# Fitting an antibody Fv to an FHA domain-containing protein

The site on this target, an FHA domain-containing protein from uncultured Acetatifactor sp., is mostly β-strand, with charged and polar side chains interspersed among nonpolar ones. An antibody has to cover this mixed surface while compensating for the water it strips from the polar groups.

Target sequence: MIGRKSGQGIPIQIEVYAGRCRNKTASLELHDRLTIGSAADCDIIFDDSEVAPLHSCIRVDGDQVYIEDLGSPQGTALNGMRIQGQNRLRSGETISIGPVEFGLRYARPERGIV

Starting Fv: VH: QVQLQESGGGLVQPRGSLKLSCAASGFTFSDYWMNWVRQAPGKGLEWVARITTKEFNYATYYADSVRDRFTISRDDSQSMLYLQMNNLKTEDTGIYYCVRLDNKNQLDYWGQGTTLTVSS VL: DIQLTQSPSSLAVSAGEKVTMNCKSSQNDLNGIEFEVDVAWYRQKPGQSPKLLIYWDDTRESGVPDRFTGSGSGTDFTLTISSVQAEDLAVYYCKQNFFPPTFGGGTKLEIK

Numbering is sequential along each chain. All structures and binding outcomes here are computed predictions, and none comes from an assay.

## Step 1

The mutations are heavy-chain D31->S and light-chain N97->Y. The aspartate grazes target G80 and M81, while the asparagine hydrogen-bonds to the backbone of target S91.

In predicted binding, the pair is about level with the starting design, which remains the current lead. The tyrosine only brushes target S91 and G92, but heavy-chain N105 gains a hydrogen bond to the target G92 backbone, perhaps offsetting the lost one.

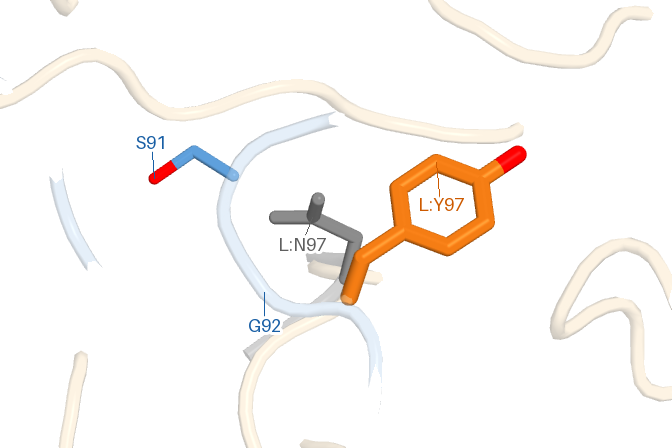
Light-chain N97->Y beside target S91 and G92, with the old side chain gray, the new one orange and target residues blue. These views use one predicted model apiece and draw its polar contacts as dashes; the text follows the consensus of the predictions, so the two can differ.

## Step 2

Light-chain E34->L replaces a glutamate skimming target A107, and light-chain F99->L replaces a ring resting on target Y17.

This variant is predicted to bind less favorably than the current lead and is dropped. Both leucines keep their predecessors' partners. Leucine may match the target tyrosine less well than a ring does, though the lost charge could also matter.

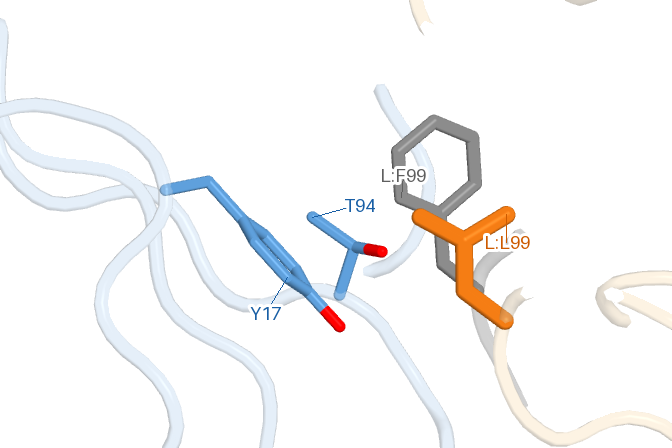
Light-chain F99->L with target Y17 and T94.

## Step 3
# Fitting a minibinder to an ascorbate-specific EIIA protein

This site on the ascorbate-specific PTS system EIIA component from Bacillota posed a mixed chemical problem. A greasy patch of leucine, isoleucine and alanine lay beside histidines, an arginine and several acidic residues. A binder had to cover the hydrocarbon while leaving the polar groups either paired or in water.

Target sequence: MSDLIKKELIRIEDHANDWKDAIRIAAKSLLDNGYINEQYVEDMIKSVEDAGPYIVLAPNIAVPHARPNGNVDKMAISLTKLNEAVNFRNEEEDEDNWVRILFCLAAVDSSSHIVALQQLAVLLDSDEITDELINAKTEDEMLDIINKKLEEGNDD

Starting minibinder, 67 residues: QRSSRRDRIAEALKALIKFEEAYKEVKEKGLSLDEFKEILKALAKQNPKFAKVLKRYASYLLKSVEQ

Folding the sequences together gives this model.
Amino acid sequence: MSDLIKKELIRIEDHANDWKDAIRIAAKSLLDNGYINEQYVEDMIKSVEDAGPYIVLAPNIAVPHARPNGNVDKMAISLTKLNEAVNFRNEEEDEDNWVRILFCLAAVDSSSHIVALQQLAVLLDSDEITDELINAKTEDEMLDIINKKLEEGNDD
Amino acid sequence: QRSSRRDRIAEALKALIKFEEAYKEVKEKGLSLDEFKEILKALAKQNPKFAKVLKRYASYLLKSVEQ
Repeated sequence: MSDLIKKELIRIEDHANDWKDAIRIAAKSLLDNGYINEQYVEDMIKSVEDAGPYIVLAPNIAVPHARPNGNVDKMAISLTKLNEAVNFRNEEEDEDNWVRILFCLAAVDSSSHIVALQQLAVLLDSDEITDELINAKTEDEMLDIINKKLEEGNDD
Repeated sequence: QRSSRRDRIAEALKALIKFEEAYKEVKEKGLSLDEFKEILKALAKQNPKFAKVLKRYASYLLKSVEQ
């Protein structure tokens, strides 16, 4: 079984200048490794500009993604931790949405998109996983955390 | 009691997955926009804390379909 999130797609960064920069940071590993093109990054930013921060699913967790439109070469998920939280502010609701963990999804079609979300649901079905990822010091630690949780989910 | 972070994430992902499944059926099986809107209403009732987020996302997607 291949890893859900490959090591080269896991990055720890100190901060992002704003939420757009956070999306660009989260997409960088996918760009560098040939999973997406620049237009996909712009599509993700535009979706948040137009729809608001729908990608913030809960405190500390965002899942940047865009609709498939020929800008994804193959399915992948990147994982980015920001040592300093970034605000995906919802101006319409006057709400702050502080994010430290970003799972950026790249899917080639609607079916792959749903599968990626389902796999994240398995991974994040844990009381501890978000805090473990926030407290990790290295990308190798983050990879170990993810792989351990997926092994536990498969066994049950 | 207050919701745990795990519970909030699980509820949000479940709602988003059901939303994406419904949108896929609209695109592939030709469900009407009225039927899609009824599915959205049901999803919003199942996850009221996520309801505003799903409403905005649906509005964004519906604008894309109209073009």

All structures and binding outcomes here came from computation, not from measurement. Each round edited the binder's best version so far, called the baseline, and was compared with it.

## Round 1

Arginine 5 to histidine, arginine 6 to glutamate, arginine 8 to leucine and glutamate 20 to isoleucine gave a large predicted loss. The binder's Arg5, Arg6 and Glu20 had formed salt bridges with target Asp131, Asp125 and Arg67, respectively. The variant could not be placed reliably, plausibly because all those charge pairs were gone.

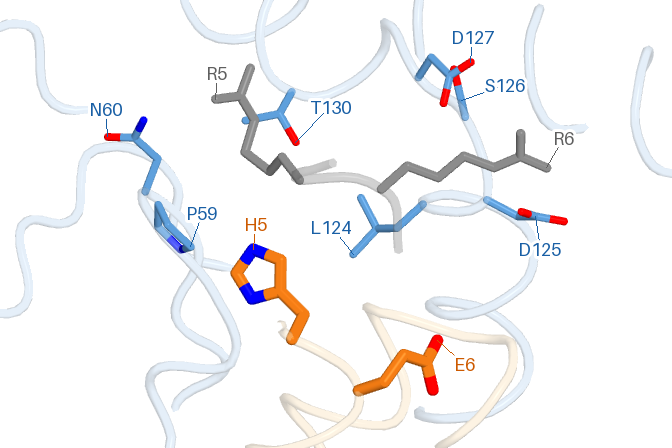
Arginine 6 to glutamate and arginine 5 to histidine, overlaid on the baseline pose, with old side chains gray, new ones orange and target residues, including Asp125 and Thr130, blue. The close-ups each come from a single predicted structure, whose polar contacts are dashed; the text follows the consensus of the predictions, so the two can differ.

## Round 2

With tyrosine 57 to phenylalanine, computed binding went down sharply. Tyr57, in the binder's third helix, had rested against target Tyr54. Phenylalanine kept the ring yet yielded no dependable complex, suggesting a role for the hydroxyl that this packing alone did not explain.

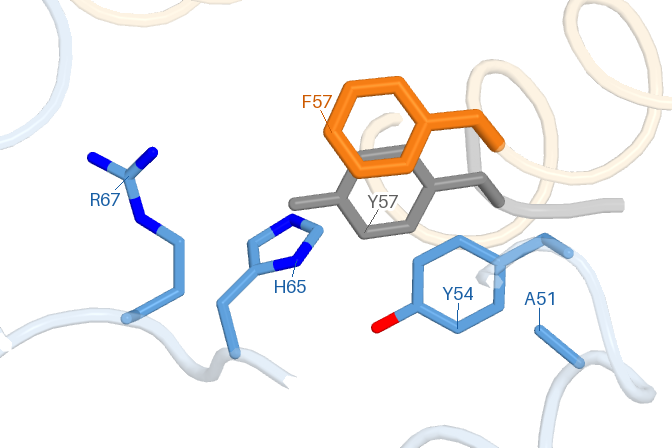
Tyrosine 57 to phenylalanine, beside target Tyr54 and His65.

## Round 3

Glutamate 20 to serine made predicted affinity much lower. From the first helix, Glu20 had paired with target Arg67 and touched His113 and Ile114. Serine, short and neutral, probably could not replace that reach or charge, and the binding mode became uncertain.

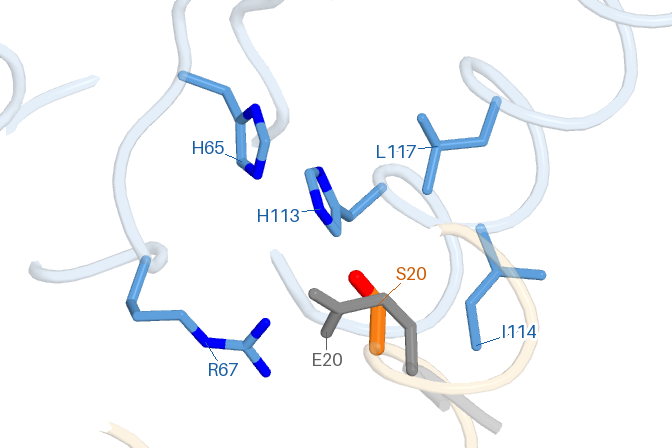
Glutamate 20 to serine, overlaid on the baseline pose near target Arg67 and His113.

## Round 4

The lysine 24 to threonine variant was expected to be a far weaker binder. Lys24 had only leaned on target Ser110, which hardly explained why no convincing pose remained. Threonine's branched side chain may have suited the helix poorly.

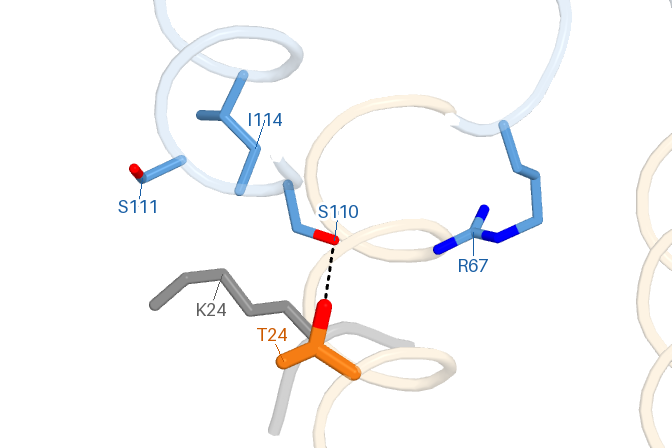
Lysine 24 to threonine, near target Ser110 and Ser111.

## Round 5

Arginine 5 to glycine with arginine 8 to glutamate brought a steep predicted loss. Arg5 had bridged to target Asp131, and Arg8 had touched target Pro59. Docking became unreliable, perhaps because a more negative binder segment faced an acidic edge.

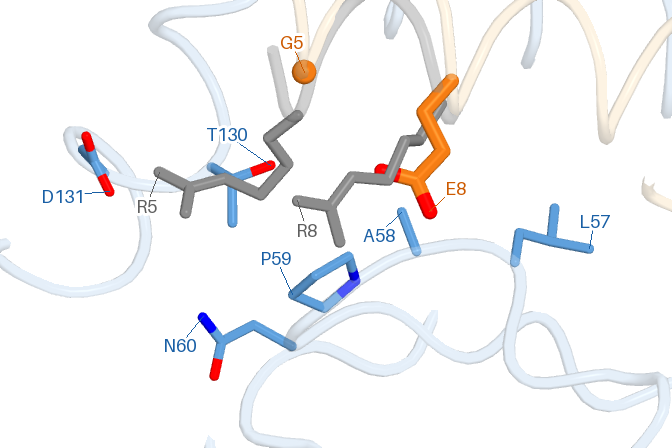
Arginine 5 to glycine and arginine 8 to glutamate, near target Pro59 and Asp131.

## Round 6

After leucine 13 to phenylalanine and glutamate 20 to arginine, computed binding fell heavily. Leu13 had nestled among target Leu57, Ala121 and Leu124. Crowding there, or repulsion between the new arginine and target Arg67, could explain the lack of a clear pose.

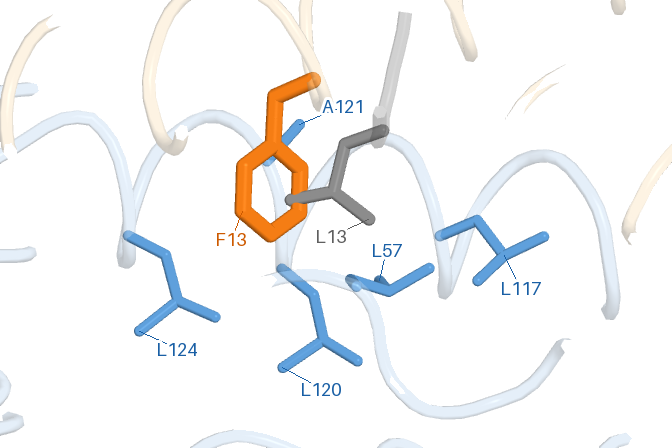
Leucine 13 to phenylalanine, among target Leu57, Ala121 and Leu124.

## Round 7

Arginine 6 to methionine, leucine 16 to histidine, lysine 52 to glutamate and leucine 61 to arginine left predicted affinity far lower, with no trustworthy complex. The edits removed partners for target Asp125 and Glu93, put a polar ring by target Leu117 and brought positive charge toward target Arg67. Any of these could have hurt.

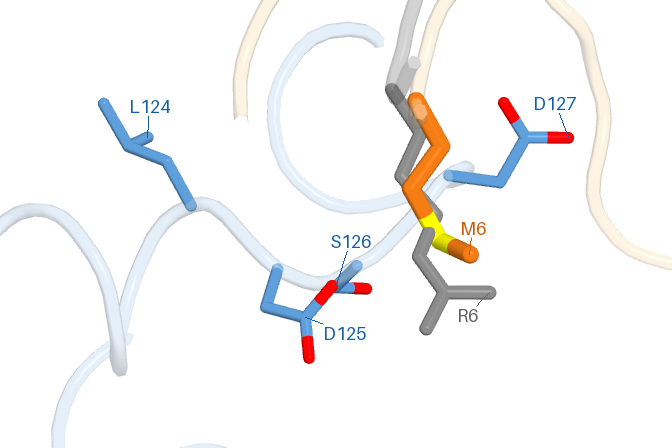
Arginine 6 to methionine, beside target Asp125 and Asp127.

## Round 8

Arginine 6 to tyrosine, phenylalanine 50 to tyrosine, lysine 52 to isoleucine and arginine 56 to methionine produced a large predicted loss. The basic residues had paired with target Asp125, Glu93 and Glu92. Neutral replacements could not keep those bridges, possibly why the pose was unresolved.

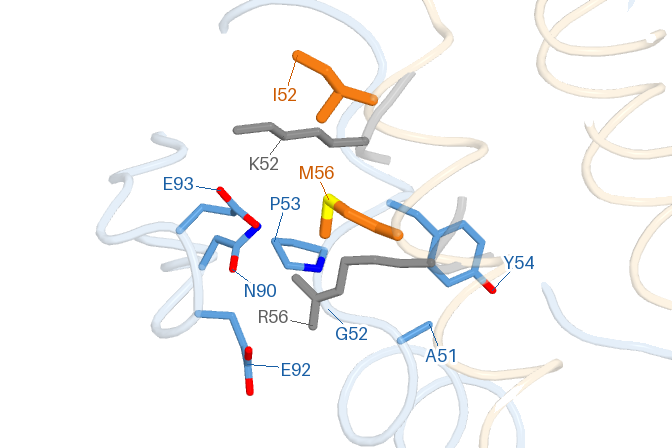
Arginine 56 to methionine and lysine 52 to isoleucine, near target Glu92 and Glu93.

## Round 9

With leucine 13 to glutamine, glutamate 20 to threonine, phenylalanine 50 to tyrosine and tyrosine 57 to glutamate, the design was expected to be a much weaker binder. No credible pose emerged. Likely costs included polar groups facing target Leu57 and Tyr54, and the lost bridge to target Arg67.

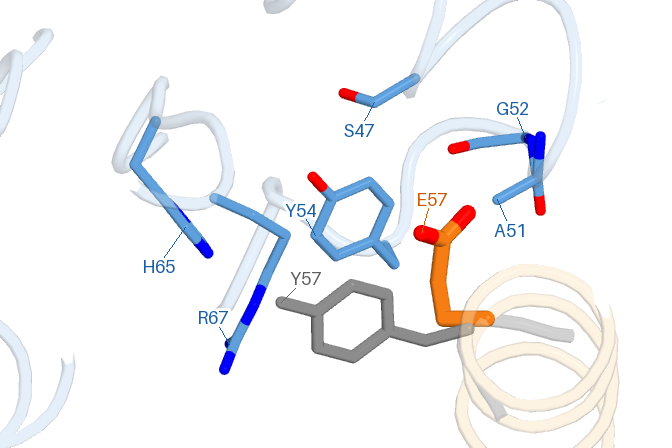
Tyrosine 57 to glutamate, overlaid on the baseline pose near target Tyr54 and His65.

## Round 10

===

▶ **Assigned task**: Which lines of the data include "ascorbate"? Copy each of them.

▶ **Output**:
# Fitting a minibinder to an ascorbate-specific EIIA protein
This site on the ascorbate-specific PTS system EIIA component from Bacillota posed a mixed chemical problem. A greasy patch of leucine, isoleucine and alanine lay beside histidines, an arginine and several acidic residues. A binder had to cover the hydrocarbon while leaving the polar groups either paired or in water.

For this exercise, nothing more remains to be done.